The task: Beginning with the line that holds "L14I, with no", copy each line to the end of the records exactly, except the pictures.

Records from a data collection:
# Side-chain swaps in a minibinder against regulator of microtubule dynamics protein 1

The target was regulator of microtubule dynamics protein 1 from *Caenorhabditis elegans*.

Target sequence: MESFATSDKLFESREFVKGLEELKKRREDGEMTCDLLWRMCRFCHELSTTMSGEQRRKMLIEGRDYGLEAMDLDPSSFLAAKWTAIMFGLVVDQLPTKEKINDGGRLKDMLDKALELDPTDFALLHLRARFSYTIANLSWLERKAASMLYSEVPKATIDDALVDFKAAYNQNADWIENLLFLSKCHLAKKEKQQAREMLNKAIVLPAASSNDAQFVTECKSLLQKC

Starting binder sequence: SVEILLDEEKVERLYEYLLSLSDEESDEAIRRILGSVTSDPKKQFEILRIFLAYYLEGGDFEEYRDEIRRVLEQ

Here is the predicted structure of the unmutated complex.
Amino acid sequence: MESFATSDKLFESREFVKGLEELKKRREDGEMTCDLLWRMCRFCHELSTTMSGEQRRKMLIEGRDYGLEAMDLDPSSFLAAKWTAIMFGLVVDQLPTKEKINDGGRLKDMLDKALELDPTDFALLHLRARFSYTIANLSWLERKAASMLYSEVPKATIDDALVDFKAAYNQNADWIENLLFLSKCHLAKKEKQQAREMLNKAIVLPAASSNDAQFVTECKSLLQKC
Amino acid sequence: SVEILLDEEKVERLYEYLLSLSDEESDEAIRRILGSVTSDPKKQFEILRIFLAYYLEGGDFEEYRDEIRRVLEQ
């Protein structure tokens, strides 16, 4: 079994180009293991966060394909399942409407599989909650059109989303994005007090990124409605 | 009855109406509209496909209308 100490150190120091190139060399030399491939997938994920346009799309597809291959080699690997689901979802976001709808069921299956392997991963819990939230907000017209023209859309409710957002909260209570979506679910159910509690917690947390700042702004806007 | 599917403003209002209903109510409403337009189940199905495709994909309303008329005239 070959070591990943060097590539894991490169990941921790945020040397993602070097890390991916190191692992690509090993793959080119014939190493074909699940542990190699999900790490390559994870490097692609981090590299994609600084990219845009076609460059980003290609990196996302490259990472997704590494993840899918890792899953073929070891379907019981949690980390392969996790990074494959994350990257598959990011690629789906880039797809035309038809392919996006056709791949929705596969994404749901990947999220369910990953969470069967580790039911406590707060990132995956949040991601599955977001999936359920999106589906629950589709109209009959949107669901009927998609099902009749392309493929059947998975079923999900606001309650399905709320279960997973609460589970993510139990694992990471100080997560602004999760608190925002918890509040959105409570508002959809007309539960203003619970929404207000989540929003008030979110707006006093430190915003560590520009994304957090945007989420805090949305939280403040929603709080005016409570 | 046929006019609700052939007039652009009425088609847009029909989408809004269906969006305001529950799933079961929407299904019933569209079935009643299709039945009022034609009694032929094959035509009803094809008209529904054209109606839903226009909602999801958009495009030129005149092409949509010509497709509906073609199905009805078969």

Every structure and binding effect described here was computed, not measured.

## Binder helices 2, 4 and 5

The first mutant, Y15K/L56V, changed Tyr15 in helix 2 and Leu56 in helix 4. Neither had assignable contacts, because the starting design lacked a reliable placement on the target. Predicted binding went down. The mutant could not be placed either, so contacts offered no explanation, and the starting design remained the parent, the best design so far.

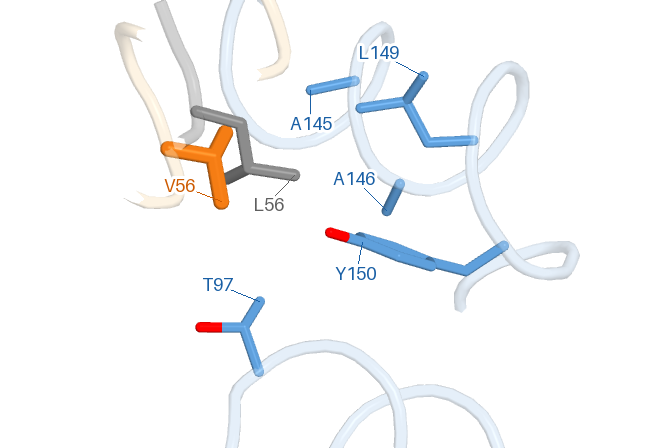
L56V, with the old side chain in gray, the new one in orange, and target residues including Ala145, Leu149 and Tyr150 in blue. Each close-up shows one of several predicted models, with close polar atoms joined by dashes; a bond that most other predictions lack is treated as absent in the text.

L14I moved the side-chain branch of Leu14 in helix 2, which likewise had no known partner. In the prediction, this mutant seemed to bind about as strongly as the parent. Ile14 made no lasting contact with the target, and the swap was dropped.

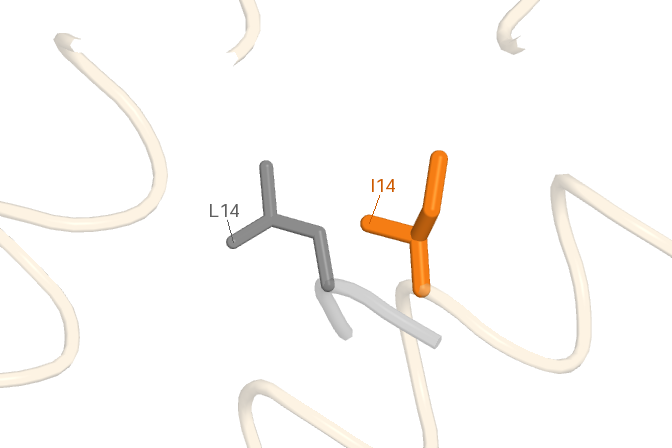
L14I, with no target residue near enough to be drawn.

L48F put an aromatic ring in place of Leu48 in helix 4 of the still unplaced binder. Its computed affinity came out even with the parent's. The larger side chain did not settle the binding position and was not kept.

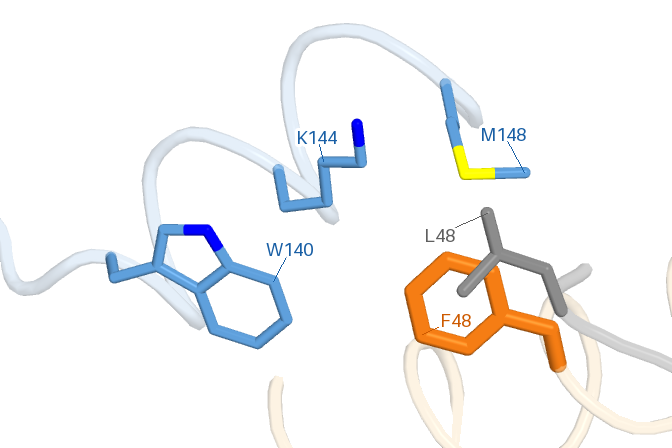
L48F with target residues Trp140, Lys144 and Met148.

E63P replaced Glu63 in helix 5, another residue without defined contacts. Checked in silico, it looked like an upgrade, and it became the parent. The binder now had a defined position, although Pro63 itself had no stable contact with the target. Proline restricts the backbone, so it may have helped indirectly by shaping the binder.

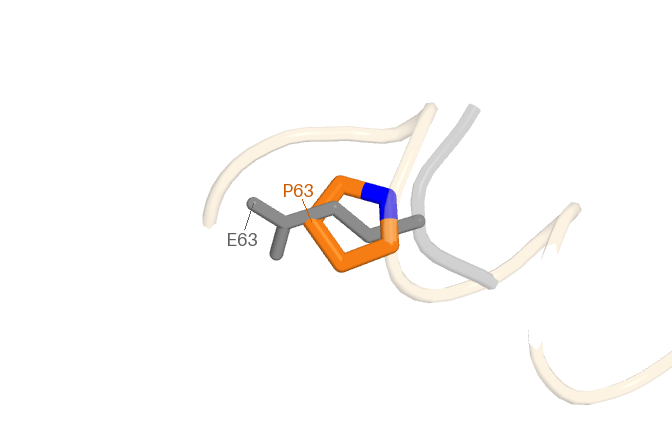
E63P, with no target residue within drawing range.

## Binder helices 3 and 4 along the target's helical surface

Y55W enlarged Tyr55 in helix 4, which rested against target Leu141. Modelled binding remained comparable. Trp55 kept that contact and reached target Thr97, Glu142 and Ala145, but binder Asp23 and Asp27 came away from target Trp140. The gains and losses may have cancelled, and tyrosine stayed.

Task result:
L14I, with no target residue near enough to be drawn.

L48F put an aromatic ring in place of Leu48 in helix 4 of the still unplaced binder. Its computed affinity came out even with the parent's. The larger side chain did not settle the binding position and was not kept.

L48F with target residues Trp140, Lys144 and Met148.

E63P replaced Glu63 in helix 5, another residue without defined contacts. Checked in silico, it looked like an upgrade, and it became the parent. The binder now had a defined position, although Pro63 itself had no stable contact with the target. Proline restricts the backbone, so it may have helped indirectly by shaping the binder.

E63P, with no target residue within drawing range.

## Binder helices 3 and 4 along the target's helical surface

Y55W enlarged Tyr55 in helix 4, which rested against target Leu141. Modelled binding remained comparable. Trp55 kept that contact and reached target Thr97, Glu142 and Ala145, but binder Asp23 and Asp27 came away from target Trp140. The gains and losses may have cancelled, and tyrosine stayed.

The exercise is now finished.